Source information
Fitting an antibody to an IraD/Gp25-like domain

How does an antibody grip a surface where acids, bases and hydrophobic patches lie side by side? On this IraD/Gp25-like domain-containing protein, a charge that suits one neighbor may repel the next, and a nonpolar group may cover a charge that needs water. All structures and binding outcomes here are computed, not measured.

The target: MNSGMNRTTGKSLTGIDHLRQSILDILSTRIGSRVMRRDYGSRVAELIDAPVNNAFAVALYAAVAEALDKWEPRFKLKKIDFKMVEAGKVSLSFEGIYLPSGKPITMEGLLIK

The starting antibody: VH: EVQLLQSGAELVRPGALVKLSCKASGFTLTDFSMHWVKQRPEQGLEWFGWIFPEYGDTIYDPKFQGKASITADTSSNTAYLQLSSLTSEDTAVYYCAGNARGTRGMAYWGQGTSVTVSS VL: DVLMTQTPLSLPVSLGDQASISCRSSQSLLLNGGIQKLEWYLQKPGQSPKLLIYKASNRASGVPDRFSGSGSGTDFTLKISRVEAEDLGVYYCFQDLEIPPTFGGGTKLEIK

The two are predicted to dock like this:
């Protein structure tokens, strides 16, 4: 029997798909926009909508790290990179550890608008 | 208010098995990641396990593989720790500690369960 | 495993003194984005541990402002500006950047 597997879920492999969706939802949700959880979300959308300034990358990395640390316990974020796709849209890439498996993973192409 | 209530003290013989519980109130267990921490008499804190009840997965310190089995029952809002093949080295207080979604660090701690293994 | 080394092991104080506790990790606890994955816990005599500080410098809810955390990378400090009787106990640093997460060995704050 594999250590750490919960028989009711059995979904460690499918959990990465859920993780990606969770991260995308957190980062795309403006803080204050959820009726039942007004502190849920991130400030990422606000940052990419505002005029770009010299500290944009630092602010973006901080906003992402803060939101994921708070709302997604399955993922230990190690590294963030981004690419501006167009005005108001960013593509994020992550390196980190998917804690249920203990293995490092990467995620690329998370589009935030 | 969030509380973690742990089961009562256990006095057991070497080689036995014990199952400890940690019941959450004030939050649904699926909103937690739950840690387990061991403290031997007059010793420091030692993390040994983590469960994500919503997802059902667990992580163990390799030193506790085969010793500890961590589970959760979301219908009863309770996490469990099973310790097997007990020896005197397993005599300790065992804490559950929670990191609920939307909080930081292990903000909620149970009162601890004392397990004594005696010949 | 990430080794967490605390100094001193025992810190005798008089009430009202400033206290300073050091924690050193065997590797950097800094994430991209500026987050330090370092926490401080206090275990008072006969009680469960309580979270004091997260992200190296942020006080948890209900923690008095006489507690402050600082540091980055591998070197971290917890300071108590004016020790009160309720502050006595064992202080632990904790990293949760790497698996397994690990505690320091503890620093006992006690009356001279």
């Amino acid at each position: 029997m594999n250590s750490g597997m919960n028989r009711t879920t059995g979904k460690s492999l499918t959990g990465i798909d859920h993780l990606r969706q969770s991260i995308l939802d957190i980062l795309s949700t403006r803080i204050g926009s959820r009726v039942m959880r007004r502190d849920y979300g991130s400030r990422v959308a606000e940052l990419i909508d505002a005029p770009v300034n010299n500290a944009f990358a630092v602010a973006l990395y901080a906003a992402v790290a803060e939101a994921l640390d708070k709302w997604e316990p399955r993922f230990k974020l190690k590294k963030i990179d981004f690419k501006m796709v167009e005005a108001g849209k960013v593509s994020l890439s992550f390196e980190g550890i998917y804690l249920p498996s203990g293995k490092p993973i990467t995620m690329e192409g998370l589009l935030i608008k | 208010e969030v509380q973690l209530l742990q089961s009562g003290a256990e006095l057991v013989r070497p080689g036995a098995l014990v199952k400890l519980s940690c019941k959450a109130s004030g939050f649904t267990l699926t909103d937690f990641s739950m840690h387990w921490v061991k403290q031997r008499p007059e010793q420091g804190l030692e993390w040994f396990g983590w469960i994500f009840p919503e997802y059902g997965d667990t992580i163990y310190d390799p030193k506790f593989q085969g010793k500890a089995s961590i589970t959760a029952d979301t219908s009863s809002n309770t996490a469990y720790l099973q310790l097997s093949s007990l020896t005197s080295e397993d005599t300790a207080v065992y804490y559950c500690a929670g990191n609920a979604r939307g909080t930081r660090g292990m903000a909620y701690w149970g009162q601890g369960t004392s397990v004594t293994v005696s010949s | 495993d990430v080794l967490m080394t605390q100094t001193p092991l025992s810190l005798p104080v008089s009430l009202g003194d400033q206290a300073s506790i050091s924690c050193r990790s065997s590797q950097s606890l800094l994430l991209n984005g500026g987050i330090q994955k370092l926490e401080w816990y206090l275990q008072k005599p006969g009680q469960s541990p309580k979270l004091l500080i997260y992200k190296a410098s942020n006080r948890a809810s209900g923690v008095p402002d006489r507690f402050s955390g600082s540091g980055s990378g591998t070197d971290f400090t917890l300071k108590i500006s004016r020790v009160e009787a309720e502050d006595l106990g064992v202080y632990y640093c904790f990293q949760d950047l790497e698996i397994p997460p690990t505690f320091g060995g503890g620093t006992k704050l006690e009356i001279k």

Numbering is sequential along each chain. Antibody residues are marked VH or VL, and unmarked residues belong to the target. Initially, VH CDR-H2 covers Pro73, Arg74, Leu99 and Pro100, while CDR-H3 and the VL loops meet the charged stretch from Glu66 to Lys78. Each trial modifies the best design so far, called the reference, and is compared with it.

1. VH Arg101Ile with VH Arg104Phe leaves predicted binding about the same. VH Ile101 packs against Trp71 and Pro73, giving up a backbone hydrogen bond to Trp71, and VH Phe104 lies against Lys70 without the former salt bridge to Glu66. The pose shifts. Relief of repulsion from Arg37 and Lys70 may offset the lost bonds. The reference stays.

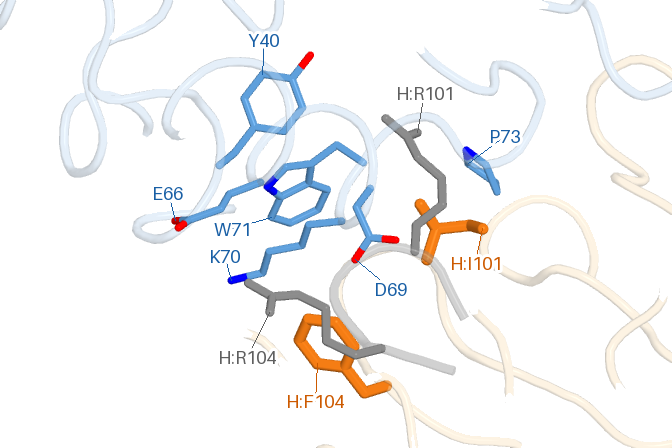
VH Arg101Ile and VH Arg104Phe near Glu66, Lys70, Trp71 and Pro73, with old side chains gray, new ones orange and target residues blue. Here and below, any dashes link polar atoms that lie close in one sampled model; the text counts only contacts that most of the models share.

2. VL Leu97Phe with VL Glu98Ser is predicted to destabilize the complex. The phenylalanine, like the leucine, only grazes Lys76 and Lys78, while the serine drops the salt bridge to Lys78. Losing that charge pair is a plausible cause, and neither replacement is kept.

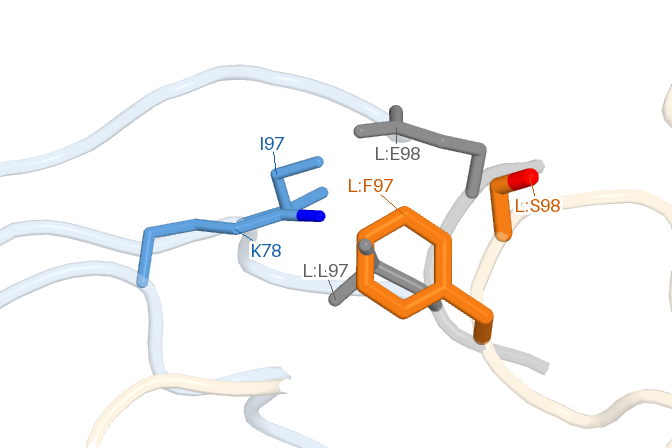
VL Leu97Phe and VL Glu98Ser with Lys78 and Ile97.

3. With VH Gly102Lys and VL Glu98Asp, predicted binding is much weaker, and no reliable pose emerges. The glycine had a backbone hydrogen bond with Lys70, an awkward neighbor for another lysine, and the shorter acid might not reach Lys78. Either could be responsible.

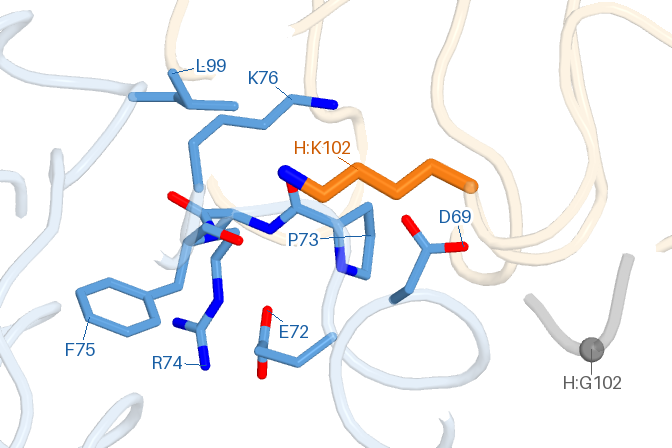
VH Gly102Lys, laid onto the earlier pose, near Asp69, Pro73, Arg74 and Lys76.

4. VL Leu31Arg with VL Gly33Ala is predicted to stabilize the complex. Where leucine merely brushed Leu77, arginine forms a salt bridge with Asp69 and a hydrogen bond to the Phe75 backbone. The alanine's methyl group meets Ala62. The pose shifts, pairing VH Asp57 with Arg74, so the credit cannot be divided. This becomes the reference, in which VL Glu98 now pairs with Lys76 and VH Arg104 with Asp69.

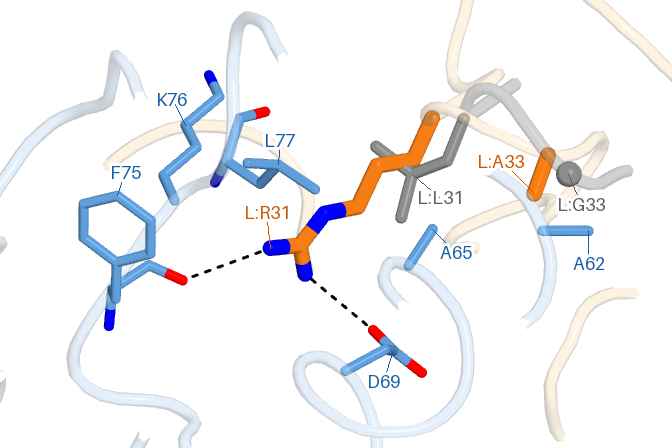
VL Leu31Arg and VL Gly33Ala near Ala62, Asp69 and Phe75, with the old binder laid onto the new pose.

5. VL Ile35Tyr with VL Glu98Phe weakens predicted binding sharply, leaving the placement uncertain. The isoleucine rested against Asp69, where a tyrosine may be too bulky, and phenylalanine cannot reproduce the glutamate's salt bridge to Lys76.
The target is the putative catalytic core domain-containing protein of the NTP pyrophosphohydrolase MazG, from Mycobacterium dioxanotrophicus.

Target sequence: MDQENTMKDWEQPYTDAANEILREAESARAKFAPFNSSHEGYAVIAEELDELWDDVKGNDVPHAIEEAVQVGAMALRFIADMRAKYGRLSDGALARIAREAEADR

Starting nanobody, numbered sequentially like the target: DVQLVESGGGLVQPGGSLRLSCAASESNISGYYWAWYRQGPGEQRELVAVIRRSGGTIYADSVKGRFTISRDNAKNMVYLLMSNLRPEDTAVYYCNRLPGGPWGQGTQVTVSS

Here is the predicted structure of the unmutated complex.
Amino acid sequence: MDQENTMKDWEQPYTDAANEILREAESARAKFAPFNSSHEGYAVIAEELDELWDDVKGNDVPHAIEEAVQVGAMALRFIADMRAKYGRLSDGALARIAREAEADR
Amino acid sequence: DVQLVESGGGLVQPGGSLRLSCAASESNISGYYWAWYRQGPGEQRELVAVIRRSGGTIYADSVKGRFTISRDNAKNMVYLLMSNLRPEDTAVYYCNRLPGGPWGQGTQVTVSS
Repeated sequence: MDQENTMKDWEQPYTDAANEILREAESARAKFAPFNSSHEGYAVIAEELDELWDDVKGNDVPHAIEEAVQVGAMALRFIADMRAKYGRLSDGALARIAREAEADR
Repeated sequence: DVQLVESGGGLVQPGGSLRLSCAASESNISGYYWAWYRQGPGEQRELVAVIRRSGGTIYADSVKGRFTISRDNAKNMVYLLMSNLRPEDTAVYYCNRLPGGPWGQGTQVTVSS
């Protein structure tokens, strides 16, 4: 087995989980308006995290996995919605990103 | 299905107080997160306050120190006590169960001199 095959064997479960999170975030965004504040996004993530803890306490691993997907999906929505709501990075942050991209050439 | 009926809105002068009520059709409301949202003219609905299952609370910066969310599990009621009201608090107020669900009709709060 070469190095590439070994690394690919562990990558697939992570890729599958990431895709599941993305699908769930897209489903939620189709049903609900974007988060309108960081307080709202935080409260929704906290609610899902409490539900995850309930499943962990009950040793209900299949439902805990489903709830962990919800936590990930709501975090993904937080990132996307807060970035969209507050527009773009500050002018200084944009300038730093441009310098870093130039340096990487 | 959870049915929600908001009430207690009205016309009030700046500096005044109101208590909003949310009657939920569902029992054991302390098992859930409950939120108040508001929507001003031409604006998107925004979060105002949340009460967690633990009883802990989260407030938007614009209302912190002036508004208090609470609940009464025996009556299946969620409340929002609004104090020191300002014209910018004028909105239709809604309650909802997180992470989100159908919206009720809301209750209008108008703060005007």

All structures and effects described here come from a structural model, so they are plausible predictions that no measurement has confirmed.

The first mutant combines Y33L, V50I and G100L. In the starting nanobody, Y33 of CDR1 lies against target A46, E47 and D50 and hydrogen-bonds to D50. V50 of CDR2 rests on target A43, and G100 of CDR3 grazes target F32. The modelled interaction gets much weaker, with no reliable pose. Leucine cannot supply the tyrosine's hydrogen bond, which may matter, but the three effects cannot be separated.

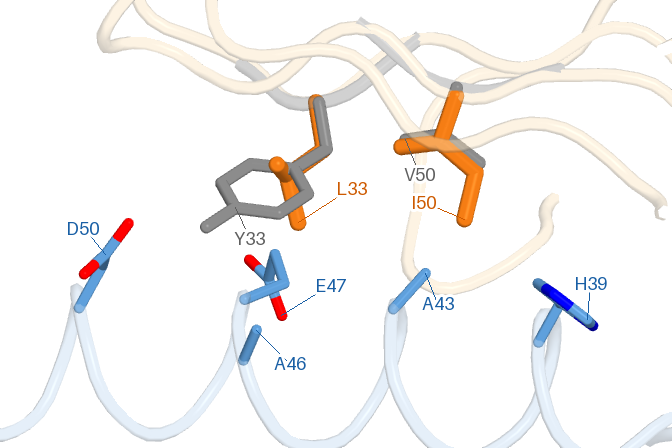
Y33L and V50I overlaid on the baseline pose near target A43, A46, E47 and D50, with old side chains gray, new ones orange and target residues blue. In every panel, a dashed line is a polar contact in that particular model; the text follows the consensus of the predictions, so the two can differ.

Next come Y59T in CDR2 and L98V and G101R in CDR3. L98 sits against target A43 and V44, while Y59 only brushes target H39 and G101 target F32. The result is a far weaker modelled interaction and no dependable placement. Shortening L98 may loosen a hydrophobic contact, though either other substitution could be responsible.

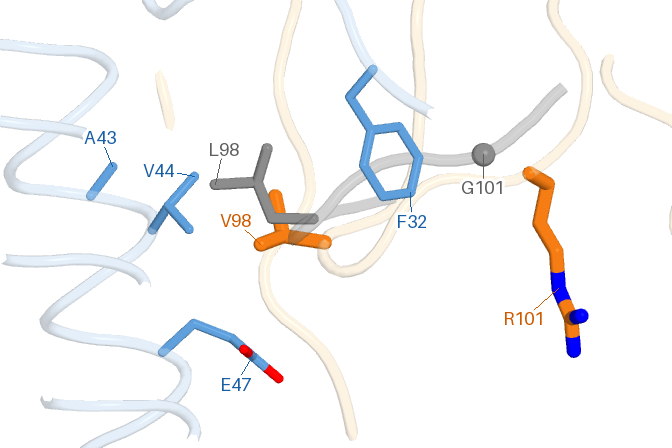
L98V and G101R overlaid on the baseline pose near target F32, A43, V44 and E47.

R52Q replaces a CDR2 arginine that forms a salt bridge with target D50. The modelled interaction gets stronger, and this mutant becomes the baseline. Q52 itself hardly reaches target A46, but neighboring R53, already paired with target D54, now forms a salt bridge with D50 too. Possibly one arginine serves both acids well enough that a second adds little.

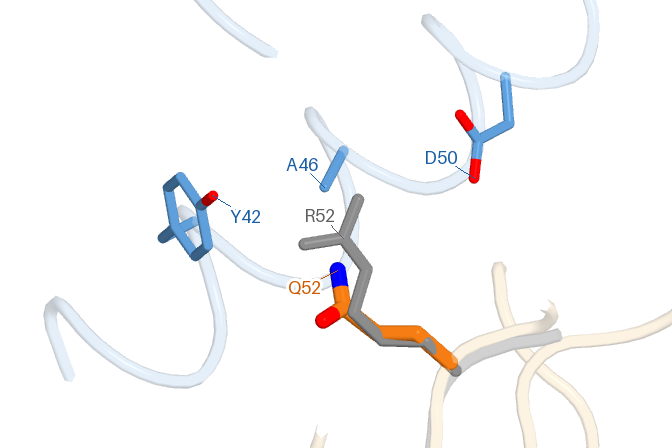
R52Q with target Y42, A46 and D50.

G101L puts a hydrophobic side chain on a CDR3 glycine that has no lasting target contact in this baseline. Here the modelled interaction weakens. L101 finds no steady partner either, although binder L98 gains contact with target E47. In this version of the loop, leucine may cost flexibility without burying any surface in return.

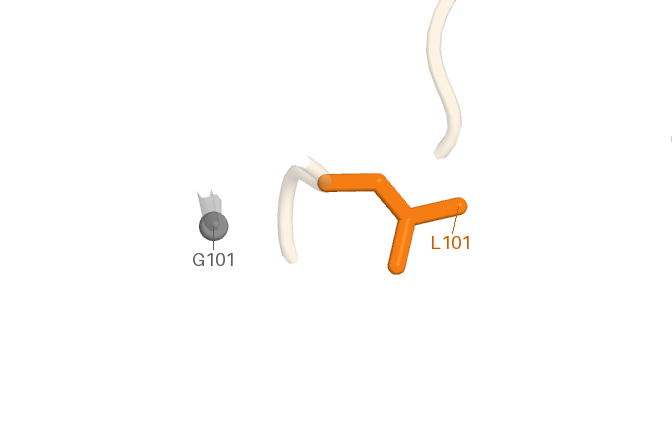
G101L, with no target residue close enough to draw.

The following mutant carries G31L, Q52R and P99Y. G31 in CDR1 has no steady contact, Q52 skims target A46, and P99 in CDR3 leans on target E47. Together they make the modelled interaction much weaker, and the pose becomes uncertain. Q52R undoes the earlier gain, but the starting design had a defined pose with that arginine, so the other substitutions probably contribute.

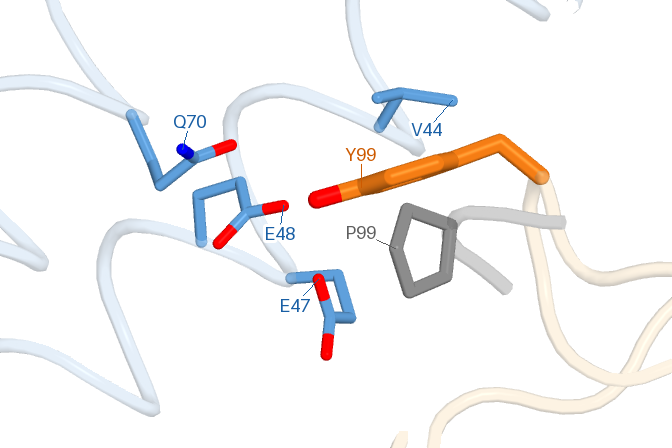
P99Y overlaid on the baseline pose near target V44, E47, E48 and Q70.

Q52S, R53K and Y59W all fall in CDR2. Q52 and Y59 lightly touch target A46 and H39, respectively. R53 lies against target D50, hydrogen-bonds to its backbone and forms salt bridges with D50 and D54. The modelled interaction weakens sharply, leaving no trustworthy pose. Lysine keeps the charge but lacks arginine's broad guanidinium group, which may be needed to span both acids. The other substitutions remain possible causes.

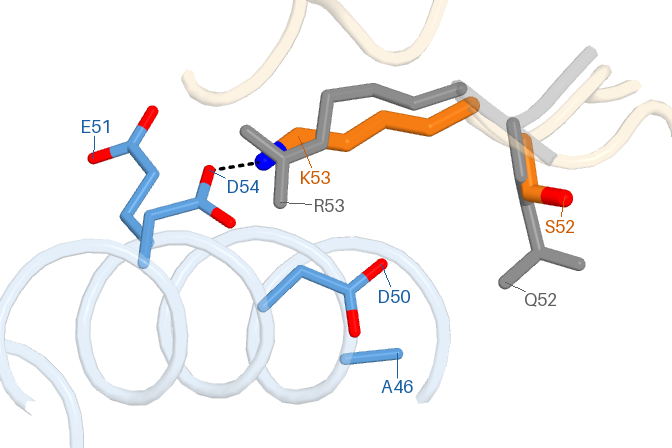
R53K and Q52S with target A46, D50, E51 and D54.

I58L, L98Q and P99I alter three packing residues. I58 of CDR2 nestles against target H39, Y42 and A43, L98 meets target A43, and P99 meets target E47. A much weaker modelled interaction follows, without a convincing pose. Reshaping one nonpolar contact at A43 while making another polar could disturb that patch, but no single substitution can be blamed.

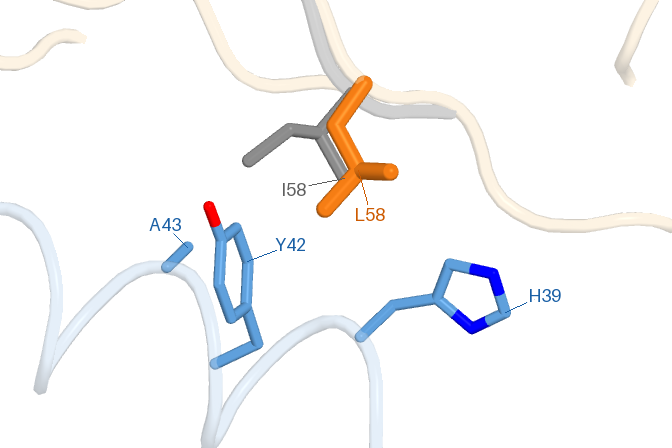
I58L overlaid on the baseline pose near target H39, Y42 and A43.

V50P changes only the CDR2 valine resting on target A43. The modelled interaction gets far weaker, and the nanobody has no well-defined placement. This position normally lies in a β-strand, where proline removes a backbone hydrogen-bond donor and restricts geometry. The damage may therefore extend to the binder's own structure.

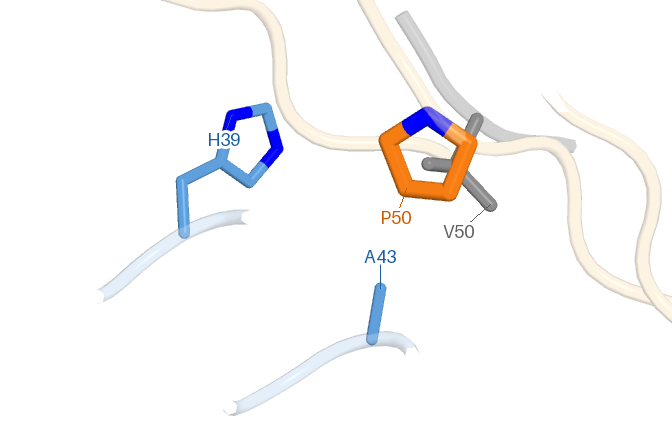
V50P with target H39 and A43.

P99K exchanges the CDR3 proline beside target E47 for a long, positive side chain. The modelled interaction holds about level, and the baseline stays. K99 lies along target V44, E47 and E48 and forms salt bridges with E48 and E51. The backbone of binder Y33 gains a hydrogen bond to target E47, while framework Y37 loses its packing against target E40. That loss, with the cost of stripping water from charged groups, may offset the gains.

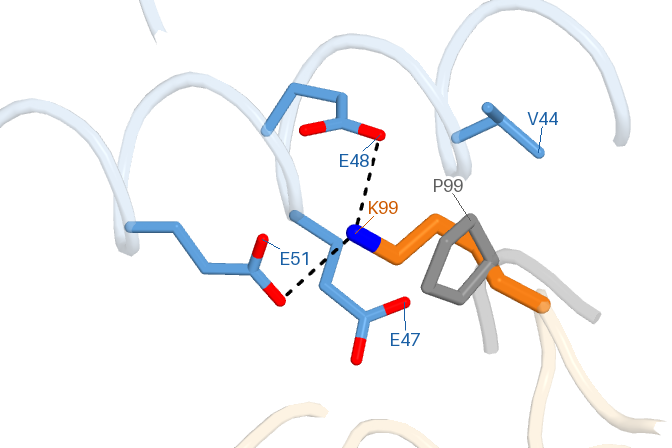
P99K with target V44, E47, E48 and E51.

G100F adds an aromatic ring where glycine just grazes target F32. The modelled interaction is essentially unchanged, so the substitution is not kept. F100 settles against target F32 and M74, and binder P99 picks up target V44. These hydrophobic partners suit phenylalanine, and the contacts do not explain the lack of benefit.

Task prompt
Review the preceding data and report every line that includes the string "uncertain".

Your response
5. VL Ile35Tyr with VL Glu98Phe weakens predicted binding sharply, leaving the placement uncertain. The isoleucine rested against Asp69, where a tyrosine may be too bulky, and phenylalanine cannot reproduce the glutamate's salt bridge to Lys76.
The following mutant carries G31L, Q52R and P99Y. G31 in CDR1 has no steady contact, Q52 skims target A46, and P99 in CDR3 leans on target E47. Together they make the modelled interaction much weaker, and the pose becomes uncertain. Q52R undoes the earlier gain, but the starting design had a defined pose with that arginine, so the other substitutions probably contribute.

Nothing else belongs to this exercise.